Barton Creek doesn't usually have enough water to be runnable, but when it does, it creates one of the best Class III runs in the state of Texas, right through the heart of Austin. Barton does not generally rise as quickly as other area creeks, but it can definitely go from low to raging in a matter of hours after a heavy rainfall. Because the creek does not always flow, there are often trees and strainers throughout the run, particularly if the creek has been recently dry. This stretch in particular contains several Class III rapids that are formed by trees growing close together in the creek bed. The lines through these rapids are not always visible from the top, and fallen trees do occasionally create hazards to navigation.
Put-in parking is available at the Barton Creek Greenbelt trailhead next to the Loop 360 Bridge where Mopac and Highway 360 intersect. If the trailhead parking area is closed (which it sometimes is after a heavy rain), then parking is also available in the adjacent office building parking lot. There is a trail to the left of the fence that leads directly down to the water.

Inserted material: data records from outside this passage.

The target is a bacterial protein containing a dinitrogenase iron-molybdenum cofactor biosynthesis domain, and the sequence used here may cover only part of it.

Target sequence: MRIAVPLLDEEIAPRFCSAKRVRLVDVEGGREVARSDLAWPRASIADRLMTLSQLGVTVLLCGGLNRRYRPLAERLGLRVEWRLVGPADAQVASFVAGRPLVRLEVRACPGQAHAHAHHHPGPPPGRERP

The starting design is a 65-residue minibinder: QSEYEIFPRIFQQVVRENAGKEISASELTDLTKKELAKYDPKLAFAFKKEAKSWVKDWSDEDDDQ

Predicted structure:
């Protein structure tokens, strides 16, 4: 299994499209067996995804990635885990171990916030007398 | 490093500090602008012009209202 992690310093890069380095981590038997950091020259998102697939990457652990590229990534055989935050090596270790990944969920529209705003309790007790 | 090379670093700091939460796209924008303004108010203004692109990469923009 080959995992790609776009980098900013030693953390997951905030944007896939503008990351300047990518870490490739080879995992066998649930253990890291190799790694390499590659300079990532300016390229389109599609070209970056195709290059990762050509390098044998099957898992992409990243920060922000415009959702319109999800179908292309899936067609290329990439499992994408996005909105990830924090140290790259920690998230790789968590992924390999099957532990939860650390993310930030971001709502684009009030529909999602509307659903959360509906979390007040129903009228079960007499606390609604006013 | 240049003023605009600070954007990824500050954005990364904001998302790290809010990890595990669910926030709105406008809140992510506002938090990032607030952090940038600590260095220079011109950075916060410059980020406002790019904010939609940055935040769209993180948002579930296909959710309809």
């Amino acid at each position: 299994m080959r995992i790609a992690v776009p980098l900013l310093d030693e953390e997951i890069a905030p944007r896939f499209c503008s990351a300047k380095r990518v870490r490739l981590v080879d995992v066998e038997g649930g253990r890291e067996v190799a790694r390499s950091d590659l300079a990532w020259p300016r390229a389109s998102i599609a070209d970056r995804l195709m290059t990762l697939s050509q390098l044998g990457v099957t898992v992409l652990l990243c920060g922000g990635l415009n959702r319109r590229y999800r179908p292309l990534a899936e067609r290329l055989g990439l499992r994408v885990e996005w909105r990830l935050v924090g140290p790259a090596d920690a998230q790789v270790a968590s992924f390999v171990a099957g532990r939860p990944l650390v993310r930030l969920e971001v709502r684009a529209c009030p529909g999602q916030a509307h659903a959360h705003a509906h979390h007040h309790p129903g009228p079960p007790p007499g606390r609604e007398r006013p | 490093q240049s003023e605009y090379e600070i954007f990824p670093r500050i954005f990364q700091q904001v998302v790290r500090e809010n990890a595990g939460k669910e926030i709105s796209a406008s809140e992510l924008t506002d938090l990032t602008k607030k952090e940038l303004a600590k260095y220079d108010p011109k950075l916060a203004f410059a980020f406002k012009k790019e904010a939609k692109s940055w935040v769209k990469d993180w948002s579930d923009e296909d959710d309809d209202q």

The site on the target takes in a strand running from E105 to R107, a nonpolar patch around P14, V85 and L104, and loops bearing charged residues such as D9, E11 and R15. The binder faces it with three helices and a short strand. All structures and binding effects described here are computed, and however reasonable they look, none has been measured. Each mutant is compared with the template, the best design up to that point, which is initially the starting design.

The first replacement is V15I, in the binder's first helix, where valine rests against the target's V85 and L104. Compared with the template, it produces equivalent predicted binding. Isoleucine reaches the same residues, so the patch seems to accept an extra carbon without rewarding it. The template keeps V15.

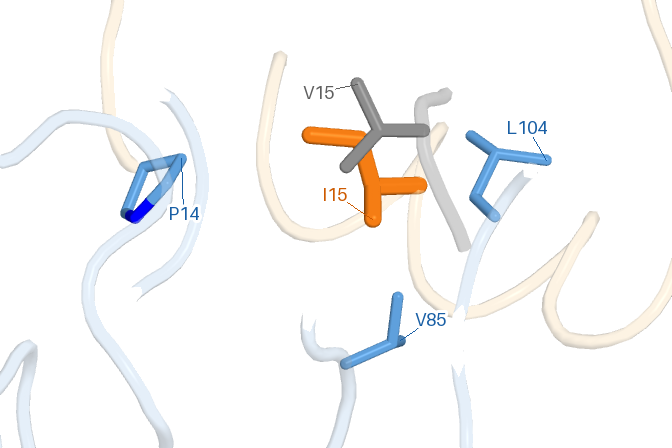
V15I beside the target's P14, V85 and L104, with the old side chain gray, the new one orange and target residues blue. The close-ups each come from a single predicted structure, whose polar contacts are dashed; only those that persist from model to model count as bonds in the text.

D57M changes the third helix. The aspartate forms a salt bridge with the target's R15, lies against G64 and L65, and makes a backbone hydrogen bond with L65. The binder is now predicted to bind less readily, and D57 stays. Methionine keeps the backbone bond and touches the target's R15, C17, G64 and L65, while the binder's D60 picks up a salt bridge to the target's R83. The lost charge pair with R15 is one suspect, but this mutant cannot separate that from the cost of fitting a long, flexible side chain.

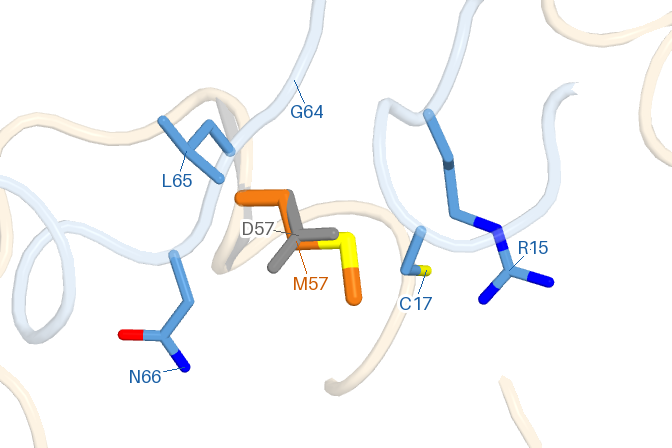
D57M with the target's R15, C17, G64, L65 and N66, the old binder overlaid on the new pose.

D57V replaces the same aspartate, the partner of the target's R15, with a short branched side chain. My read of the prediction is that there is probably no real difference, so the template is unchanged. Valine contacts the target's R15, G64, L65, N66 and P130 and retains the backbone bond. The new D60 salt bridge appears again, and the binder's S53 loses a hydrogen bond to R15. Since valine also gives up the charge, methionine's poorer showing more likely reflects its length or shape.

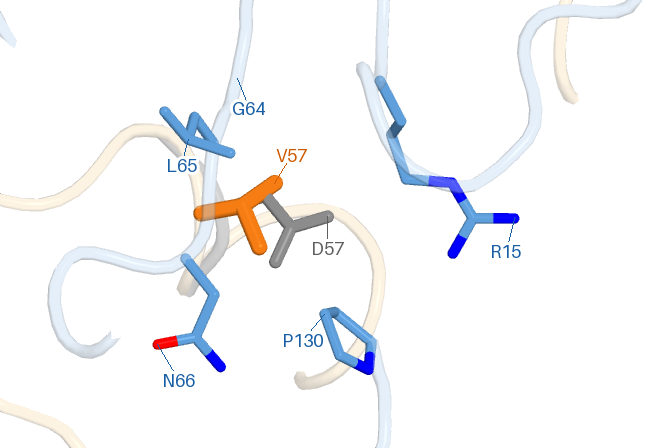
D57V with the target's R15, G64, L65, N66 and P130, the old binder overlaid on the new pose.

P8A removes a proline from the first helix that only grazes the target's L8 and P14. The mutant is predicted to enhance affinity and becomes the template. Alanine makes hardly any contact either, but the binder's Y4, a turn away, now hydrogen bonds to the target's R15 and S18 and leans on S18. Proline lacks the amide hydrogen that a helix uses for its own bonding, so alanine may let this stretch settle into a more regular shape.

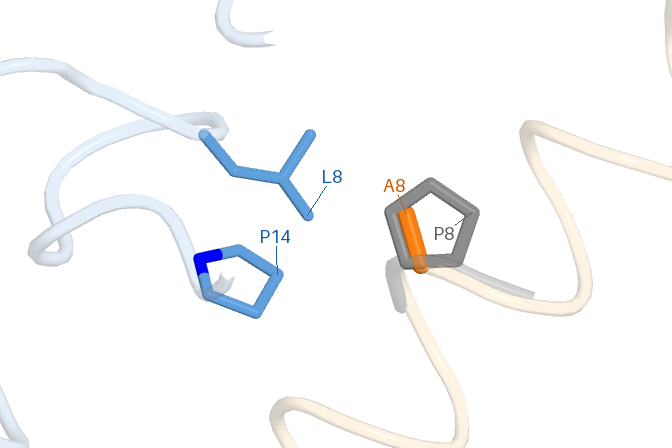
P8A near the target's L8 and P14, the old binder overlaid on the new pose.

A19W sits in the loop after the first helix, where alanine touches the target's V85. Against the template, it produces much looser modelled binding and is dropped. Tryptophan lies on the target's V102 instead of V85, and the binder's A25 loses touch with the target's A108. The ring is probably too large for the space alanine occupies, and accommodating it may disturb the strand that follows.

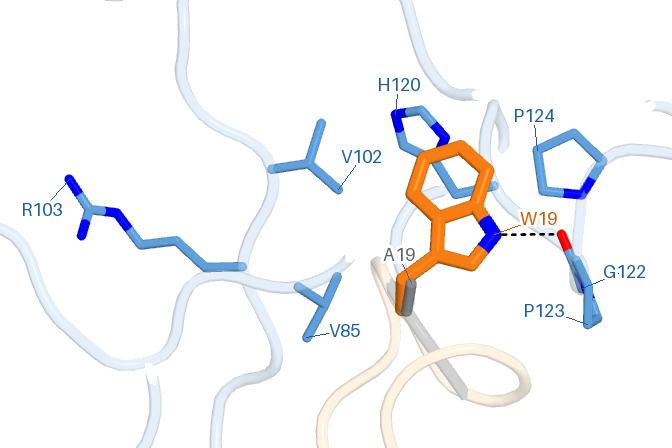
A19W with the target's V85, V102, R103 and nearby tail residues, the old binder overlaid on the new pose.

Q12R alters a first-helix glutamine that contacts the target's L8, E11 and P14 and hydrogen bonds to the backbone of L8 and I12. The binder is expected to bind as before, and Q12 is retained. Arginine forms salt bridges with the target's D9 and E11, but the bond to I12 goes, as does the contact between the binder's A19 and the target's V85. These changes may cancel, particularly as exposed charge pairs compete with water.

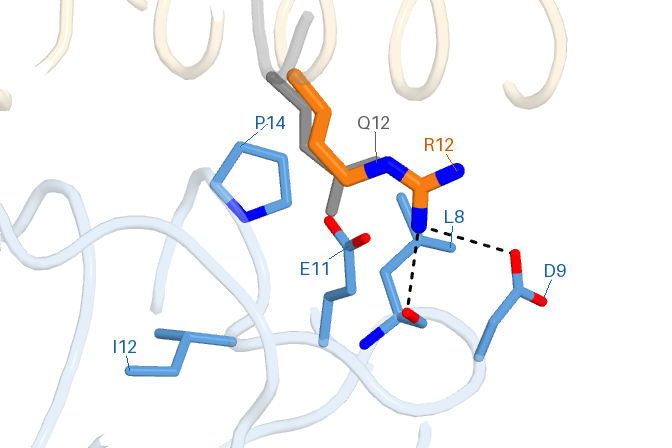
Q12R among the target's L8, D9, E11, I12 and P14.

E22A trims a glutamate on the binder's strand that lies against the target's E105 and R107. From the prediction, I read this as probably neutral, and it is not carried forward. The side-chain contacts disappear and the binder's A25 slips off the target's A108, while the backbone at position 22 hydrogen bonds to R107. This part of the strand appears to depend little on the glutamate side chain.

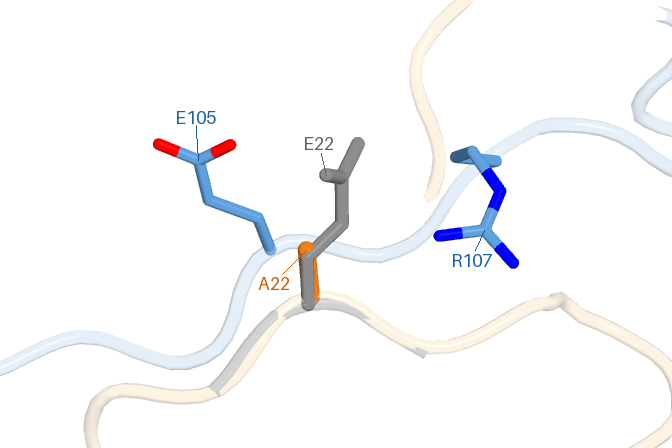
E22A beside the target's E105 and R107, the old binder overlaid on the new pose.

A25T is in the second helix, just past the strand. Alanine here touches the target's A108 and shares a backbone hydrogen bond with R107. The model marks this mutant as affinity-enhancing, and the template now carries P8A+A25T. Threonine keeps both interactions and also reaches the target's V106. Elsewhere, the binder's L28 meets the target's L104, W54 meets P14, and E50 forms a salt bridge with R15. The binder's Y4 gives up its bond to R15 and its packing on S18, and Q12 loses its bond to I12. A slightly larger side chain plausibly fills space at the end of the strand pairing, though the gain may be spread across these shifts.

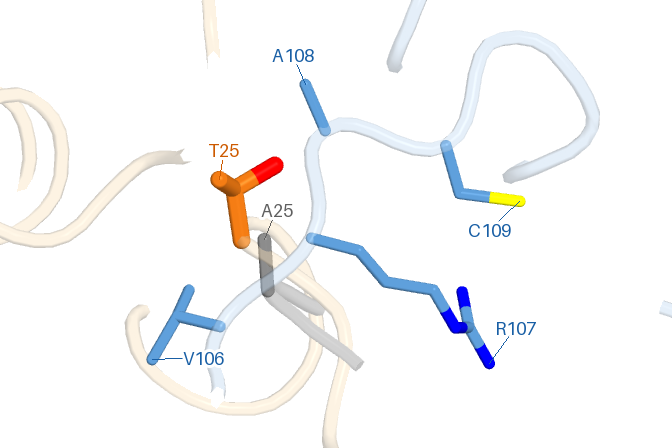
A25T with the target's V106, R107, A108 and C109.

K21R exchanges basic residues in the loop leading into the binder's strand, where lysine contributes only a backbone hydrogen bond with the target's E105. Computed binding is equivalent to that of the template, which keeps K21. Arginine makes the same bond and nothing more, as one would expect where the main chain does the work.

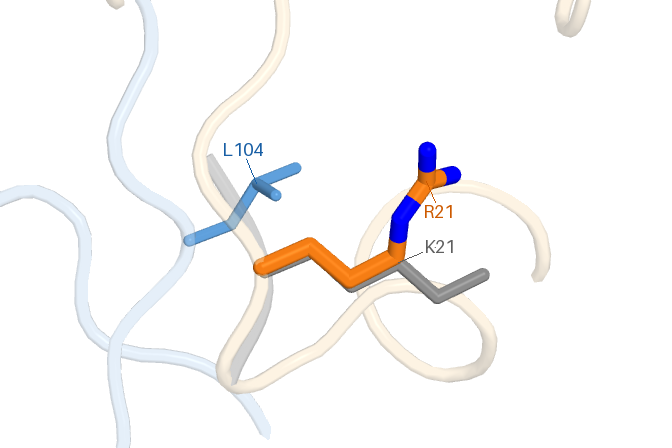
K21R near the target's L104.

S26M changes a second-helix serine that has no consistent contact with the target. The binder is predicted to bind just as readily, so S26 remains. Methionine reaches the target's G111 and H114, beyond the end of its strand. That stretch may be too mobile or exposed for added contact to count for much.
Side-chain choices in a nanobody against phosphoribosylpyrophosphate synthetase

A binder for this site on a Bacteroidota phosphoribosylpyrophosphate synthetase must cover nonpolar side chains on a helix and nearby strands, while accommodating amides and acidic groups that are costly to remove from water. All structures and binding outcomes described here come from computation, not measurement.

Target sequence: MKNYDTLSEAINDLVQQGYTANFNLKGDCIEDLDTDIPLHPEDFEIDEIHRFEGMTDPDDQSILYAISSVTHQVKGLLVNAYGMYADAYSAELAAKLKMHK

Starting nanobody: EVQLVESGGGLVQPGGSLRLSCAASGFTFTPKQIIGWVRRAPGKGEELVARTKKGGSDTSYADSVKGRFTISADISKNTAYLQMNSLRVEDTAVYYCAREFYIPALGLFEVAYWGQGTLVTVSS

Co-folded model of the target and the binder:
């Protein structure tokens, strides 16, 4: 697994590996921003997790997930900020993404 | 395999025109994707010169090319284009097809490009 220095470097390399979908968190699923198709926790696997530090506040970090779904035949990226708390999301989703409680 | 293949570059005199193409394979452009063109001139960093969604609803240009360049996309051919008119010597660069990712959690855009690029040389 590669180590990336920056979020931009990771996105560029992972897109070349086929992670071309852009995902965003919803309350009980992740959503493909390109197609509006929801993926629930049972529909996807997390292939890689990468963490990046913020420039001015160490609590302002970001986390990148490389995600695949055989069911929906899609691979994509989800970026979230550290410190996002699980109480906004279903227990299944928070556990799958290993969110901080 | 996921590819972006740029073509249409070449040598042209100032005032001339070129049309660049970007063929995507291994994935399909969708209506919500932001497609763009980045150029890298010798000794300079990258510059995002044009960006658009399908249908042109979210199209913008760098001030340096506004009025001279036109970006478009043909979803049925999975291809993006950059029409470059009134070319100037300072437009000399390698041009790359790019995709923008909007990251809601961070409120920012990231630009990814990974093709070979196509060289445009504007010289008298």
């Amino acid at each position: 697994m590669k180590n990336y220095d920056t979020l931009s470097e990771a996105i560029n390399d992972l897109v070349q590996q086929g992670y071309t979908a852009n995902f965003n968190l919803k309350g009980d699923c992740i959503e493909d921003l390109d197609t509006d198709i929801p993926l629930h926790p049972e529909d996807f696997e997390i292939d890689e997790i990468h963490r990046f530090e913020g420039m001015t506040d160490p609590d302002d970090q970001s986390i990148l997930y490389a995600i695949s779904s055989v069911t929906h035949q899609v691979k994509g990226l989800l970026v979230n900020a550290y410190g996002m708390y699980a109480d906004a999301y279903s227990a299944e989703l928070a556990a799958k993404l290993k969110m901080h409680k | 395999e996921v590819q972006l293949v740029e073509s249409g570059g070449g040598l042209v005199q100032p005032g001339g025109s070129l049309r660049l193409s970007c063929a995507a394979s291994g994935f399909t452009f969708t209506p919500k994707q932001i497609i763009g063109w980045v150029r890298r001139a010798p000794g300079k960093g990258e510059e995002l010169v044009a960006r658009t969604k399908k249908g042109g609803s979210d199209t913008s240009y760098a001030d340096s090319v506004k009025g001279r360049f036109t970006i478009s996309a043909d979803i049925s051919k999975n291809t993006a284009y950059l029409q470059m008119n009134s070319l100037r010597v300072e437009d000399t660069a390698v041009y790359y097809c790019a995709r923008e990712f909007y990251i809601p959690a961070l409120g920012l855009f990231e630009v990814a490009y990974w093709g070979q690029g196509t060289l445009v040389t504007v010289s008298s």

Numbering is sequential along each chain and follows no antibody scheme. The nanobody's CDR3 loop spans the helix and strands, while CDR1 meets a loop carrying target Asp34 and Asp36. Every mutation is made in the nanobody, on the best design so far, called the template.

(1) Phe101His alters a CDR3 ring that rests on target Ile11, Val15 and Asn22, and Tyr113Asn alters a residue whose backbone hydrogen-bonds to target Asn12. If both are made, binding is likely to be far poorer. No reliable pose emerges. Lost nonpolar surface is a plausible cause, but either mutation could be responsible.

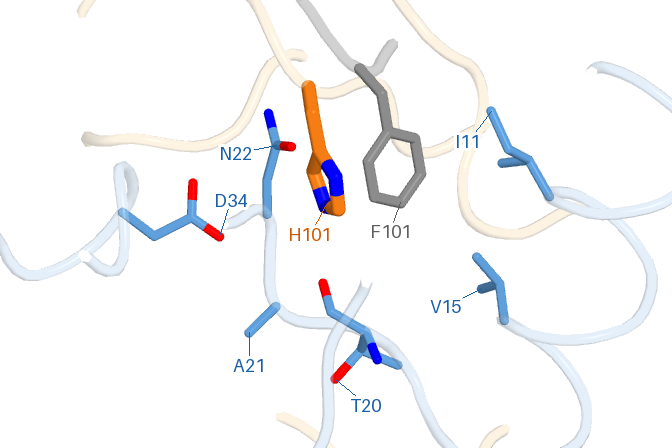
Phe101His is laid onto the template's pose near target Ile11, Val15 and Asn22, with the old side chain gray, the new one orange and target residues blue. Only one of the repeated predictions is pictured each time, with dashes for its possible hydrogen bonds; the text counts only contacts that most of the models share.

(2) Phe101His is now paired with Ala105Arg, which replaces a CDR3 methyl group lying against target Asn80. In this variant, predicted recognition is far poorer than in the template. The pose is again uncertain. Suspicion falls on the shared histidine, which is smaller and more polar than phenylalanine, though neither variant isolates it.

The takeout for this run is at Zilker Park, in the parking lot for Barton Springs Pool. Paddlers usually take out at river left just above the dam at the upper end of Barton Springs Pool. It is technically illegal to paddle over this dam and into the pool, and if you do that, you will usually get yelled at by a lifeguard and may be hassled by police or fire officials in some cases. The dam creates a nasty hydraulic at some levels, and the bypass grate that is supposed to divert the normal flow of the creek around Barton Springs Pool becomes a potentially deadly strainer at high water.
On at least one occasion, boaters have been skunked on this stretch, because a flood bubble had reached the put-in but had not yet reached the takeout (which was still bone dry.) This created a bizarre situation whereby the paddlers literally reached the end of the river and had to wait 10-15 minutes in each successive pool for the water to rise high enough to activate the next rapid. If you are paddling a runoff event (which, on Barton, is more often the case than not), then check both the put-in and takeout gauges to make sure that the entire stretch has water.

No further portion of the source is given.